Top of Entries provided

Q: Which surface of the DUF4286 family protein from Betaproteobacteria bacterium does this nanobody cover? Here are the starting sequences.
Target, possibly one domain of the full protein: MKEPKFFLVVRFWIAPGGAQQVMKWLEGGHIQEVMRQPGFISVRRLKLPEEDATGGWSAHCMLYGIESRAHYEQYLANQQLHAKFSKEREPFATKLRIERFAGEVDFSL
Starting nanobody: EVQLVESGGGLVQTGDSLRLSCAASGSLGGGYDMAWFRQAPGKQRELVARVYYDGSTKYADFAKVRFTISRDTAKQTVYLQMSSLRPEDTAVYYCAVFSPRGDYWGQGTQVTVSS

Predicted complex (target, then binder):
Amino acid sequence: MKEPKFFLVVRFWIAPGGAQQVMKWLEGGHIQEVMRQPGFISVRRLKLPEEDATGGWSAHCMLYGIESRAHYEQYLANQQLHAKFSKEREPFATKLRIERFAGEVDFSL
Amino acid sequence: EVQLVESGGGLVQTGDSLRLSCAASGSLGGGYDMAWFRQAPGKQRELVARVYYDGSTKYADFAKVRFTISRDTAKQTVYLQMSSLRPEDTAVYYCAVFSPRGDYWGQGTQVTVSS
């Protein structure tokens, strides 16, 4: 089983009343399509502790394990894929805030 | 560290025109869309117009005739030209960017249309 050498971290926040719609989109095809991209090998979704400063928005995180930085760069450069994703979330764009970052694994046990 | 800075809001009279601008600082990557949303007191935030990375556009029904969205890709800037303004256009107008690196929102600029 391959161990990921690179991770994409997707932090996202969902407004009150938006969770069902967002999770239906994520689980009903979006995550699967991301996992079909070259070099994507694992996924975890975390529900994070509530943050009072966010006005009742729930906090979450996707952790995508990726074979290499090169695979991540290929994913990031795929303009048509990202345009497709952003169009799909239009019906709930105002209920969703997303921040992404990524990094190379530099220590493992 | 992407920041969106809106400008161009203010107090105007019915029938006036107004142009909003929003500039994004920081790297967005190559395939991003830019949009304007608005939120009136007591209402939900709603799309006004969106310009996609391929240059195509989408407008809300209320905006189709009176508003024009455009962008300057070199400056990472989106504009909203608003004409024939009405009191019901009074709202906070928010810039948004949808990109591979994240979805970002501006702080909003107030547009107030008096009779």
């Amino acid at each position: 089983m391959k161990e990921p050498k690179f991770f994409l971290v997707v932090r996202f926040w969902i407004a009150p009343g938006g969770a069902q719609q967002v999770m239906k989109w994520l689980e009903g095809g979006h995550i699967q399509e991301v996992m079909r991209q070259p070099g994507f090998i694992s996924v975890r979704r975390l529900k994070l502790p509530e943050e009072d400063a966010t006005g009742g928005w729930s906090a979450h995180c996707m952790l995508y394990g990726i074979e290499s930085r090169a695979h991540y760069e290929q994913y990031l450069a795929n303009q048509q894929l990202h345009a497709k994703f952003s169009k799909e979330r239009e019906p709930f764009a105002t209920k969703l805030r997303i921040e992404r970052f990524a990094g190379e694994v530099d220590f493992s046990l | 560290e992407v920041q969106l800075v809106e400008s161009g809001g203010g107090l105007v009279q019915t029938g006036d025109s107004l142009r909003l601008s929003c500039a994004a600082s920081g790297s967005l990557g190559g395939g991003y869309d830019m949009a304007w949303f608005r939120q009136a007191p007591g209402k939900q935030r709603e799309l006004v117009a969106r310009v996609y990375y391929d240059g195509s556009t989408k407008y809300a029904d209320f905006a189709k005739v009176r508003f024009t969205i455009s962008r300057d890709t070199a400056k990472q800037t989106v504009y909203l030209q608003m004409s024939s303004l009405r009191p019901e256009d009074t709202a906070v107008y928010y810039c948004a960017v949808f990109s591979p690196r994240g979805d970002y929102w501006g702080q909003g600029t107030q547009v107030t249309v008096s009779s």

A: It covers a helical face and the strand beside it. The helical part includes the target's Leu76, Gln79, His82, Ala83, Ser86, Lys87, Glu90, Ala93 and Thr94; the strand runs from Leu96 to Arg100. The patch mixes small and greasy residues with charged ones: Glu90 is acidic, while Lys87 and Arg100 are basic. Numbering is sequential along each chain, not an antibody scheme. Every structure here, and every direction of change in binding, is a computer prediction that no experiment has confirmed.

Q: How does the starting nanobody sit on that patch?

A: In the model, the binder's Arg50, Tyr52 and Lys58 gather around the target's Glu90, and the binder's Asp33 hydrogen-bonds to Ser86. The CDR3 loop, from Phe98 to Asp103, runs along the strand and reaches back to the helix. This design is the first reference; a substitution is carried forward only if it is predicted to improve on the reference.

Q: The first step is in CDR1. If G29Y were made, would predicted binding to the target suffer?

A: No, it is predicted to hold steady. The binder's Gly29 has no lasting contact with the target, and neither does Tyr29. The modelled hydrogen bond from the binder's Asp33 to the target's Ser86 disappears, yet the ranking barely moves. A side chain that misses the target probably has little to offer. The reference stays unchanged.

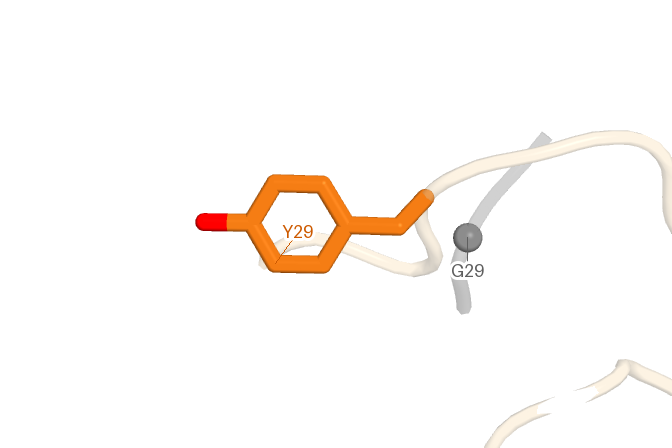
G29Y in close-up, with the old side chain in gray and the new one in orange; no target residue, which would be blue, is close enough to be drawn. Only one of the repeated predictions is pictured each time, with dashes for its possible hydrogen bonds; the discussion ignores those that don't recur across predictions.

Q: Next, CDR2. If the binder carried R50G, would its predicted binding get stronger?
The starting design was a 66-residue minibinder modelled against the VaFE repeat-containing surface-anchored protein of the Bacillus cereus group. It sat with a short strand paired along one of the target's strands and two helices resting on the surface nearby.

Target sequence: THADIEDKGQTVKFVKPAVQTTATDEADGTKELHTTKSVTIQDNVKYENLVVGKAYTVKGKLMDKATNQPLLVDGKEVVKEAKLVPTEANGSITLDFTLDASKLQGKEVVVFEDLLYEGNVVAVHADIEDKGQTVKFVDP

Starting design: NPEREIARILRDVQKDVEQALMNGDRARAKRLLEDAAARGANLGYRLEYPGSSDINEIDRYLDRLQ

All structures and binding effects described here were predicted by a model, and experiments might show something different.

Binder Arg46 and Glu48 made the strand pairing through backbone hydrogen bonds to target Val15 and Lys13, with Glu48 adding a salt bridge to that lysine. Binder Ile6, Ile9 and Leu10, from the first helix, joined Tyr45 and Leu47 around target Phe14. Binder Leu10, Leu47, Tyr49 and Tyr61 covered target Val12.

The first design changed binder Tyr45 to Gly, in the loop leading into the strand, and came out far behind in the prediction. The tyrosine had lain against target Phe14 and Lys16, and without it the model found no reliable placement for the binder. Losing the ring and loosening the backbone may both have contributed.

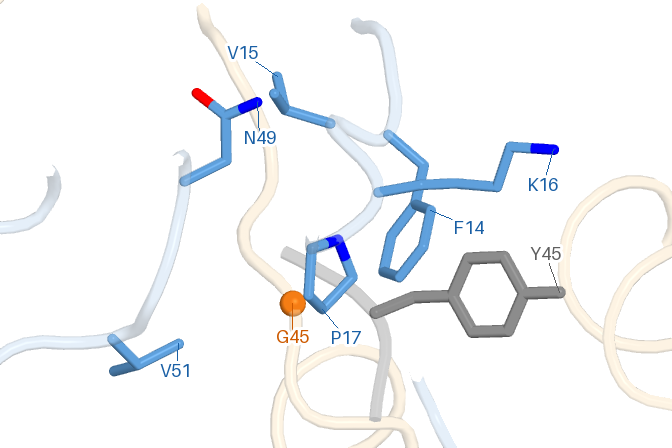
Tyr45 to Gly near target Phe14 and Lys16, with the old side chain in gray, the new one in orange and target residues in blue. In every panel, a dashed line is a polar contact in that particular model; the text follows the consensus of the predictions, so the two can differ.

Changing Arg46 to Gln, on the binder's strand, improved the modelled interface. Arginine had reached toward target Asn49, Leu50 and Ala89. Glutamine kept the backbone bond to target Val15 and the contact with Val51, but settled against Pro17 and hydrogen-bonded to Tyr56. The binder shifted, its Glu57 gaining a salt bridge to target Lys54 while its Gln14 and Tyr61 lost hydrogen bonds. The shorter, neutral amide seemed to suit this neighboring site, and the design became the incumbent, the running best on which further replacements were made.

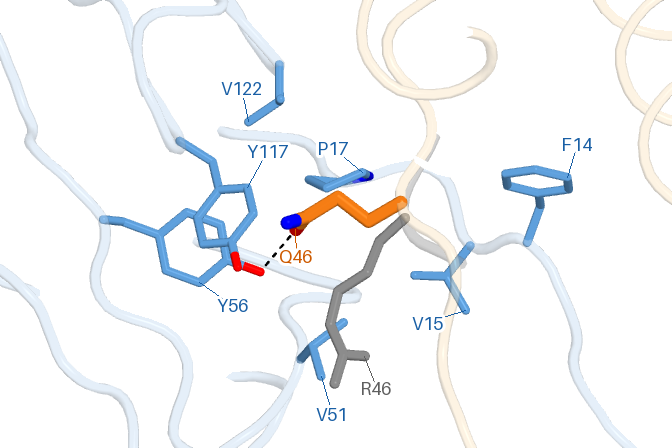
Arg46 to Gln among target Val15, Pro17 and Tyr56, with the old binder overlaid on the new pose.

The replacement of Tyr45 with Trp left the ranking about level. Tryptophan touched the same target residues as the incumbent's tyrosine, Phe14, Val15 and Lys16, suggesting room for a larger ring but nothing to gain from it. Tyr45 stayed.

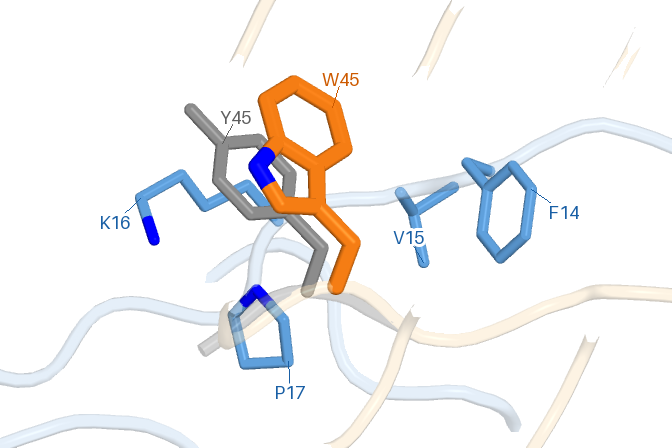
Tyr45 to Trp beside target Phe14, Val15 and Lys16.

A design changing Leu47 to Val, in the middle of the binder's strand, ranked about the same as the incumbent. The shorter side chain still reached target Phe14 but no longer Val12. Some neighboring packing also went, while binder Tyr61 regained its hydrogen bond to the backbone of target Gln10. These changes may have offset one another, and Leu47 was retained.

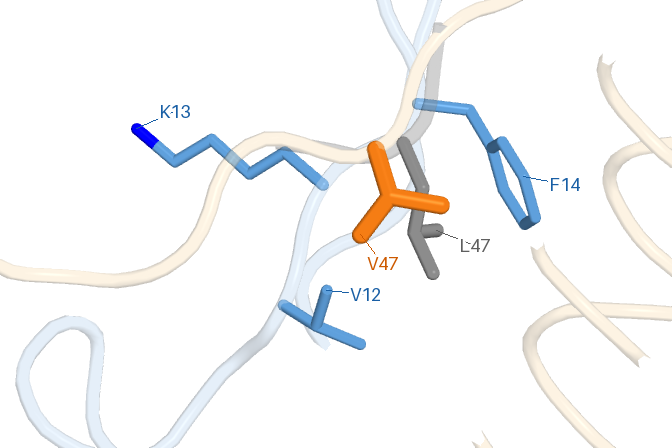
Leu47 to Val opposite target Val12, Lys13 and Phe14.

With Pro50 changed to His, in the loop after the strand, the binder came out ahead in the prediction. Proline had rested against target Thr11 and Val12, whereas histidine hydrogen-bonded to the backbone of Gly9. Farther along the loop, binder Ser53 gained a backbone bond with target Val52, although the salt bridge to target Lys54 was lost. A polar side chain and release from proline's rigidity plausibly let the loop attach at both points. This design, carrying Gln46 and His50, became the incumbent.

Bottom of Entries provided

Work instructions -> Please transcribe, exactly and with nothing added, the lines from the first line of the material above through the line that contains "Target, possibly one".

Reply to the task ->
Q: Which surface of the DUF4286 family protein from Betaproteobacteria bacterium does this nanobody cover? Here are the starting sequences.
Target, possibly one domain of the full protein: MKEPKFFLVVRFWIAPGGAQQVMKWLEGGHIQEVMRQPGFISVRRLKLPEEDATGGWSAHCMLYGIESRAHYEQYLANQQLHAKFSKEREPFATKLRIERFAGEVDFSL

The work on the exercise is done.